Pero de manera subterránea, en el metro de la ciudad, suben y bajan personas todo el tiempo, generando ante mis ojos un animado viaje de rostros, actitudes y modos que voy descubriendo a lo largo de mi estancia en este lugar del mundo.
Así fue como las vi. Eran tres mujeres que subieron un tanto tímidas, analizando con extrañeza el entorno y se sentaron frente a mí, por lo que fue inevitable ver que proyectaban una energía peculiar, en la que resaltaba una mirada azul triste asomándose por encima del tapabocas; la otra cosa evidente es que eran abuela, madre e hija.
Mientras hablaban entre ellas —¿ruso?— noté que una, “la hija” (de unos 20 años), portaba un pin bicolor con el amarillo que simboliza el campo de un país con una cosecha hoy sacrificada por la guerra y el azul que remite a cielos invadidos por aviones de Rusia.

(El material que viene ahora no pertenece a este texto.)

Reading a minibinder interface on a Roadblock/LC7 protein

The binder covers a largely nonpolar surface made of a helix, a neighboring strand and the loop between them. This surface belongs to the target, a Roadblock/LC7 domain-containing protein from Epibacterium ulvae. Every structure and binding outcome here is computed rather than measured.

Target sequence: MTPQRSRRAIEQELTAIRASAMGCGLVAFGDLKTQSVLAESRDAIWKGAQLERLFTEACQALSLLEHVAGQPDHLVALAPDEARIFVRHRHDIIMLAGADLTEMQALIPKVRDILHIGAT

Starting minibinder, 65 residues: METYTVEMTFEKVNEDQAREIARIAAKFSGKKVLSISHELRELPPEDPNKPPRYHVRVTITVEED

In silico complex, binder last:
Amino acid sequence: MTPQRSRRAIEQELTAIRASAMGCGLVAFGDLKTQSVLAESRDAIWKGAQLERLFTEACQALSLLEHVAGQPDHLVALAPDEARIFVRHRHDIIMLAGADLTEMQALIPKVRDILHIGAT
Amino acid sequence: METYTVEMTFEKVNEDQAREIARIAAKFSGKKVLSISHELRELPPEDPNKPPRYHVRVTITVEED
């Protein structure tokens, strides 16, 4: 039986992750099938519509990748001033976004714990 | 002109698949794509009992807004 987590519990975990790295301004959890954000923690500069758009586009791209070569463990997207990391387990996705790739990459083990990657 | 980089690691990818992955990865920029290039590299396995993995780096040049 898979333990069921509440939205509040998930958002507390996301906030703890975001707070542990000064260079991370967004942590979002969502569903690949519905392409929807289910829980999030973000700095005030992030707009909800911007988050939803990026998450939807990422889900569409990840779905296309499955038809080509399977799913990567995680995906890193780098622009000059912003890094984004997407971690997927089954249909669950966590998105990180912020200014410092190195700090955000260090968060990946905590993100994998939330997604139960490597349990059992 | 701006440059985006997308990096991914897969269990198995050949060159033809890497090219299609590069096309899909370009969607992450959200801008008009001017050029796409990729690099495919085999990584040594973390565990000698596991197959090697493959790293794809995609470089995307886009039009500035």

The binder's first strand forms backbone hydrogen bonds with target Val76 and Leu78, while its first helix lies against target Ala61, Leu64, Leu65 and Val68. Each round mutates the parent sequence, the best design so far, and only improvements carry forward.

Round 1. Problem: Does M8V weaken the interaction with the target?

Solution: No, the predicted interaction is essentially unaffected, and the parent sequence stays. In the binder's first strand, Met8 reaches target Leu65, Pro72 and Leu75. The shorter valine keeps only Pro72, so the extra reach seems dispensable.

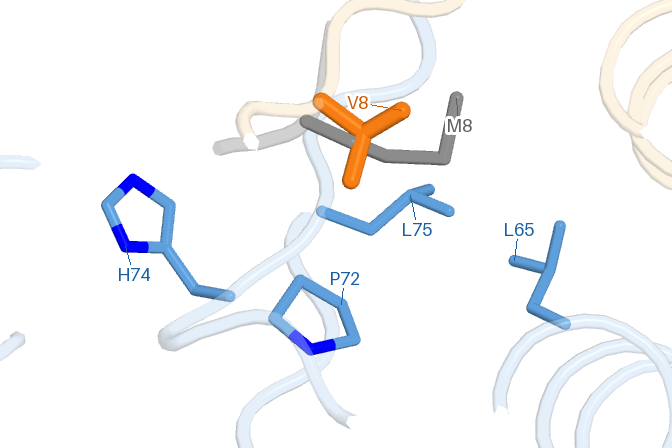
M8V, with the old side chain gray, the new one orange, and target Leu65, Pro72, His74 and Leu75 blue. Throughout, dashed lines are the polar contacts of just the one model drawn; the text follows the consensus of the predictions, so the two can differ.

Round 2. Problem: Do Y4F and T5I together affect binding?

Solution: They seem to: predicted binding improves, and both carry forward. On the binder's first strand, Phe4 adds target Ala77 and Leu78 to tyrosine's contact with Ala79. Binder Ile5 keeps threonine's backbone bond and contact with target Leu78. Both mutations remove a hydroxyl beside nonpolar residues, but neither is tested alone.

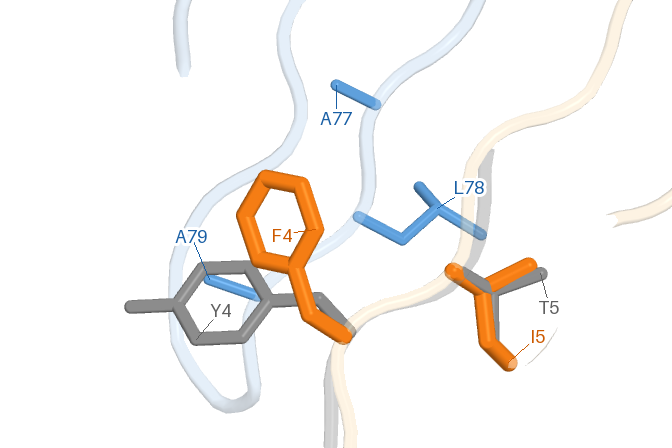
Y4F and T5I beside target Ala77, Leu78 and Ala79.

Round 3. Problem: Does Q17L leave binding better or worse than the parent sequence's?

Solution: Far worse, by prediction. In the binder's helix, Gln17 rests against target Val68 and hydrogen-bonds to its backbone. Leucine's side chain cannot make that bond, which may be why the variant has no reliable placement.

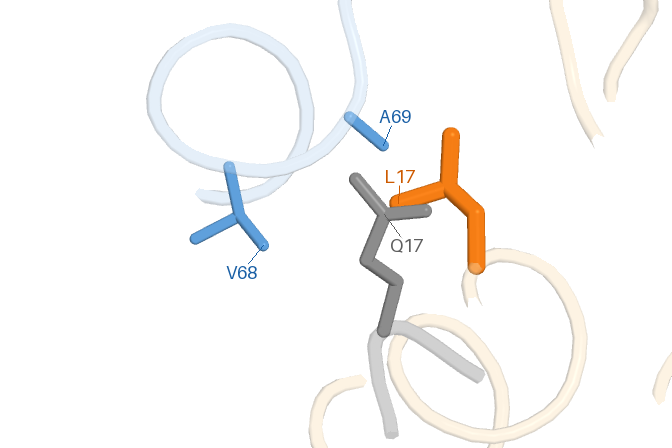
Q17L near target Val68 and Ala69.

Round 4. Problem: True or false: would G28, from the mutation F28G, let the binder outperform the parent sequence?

De repente, “la hija” notó que la observaba y me miró a los ojos, por lo que asentí queriendo manifestar mi solidaridad con su situación. ¿Logré hacerlo? No sé, pero ella asintió también con su mirada.
Luego, las tres se bajaron en Brandenburger Tor, estación de la Puerta de Brandenburgo, monumento que sirve apenas como esbozo céntrico de un territorio berlinés dividido en una docena de distritos que son pequeñas ciudades en sí mismas, dentro de la gran ciudad.
El metro siguió. Bajé en Alexanderplatz pensando en las personas desplazadas. ¿Cómo afrontar la lejanía de su hogar?, ¿a qué certezas aferrarse en esa desazón?, ¿qué sentir al ser observadas por miradas extrañas como la mía de hace rato?, ¿cuántas generaciones quedarán marcadas por esta tragedia?
Encontré la avenida llena de gente al salir de U-Bahn. Una camioneta amarilla remolcaba el monigote gigante de un Putin monstruoso metiendo a Ucrania dentro de sus fauces, mientras que atrás, a lo lejos, se leía en lo alto del sexto y séptimo pisos de un viejo estacionamiento el graffiti “Stop the war” y, frente a mí, cientos y cientos de manifestantes caminaban indignados rumbo a Brandenburger Tor.
Berlín salía así de su lúgubre confinamiento para protestar por la invasión rusa.